[MATERIAL SHOWN]
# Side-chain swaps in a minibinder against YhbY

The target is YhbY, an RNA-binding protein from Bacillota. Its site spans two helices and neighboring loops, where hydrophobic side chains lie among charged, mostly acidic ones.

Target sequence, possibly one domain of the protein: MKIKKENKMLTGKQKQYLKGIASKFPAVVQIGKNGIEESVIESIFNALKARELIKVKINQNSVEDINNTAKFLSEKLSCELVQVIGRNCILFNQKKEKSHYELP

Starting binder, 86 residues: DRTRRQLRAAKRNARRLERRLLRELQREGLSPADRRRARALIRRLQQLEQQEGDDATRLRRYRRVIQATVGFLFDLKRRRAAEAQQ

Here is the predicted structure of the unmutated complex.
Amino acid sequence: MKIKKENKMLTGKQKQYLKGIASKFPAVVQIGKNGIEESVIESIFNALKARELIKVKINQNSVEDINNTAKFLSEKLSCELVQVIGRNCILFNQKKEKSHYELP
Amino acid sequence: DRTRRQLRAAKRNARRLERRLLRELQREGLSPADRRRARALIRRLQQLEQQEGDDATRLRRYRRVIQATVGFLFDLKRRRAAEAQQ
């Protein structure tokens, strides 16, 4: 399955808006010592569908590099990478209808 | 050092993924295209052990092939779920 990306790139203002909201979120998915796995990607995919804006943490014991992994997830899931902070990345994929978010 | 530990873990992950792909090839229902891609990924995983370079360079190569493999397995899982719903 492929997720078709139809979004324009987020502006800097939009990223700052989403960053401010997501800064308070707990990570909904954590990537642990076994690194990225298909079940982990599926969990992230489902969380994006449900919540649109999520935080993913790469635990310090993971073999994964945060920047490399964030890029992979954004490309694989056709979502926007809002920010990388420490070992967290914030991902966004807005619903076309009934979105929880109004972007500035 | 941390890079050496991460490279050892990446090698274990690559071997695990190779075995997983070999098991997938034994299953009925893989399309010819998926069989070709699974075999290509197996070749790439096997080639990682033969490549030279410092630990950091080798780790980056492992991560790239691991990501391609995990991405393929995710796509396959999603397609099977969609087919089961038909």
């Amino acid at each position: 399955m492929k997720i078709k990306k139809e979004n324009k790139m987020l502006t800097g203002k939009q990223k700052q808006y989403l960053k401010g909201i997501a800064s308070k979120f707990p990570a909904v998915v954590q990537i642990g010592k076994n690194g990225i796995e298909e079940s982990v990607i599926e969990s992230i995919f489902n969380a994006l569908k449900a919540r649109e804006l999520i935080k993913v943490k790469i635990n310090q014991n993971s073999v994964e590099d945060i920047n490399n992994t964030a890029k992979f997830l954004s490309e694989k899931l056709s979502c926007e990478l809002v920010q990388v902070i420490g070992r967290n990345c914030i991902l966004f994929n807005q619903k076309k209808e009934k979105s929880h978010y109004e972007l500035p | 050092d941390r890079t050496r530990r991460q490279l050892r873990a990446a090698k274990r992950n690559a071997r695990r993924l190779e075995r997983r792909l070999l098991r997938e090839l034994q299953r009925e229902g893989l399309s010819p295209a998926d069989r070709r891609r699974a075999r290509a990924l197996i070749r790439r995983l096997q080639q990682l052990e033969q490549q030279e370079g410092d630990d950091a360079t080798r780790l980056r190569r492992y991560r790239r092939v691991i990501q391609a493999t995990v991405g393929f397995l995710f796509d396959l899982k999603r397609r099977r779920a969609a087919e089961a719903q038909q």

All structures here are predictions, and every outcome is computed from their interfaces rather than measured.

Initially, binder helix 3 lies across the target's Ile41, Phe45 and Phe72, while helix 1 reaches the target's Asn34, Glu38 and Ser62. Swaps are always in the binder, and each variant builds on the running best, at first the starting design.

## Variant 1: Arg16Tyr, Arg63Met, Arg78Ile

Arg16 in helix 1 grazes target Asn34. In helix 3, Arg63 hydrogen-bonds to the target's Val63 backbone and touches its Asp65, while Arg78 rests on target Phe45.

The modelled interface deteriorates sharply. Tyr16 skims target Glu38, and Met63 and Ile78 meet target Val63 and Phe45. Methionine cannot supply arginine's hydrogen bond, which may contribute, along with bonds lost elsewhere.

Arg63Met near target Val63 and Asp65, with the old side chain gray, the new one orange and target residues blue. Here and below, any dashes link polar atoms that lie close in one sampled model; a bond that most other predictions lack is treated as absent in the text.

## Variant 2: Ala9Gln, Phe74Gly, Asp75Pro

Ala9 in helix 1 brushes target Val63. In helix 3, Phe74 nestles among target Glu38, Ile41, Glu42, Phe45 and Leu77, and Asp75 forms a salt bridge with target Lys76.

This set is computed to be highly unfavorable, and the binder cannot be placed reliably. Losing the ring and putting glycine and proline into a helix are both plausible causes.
[/MATERIAL SHOWN]
- PROMPT
Check each line of the records above for "helix", and copy those that have it.

- TASK SOLUTION
Initially, binder helix 3 lies across the target's Ile41, Phe45 and Phe72, while helix 1 reaches the target's Asn34, Glu38 and Ser62. Swaps are always in the binder, and each variant builds on the running best, at first the starting design.
Arg16 in helix 1 grazes target Asn34. In helix 3, Arg63 hydrogen-bonds to the target's Val63 backbone and touches its Asp65, while Arg78 rests on target Phe45.
Ala9 in helix 1 brushes target Val63. In helix 3, Phe74 nestles among target Glu38, Ile41, Glu42, Phe45 and Leu77, and Asp75 forms a salt bridge with target Lys76.
This set is computed to be highly unfavorable, and the binder cannot be placed reliably. Losing the ring and putting glycine and proline into a helix are both plausible causes.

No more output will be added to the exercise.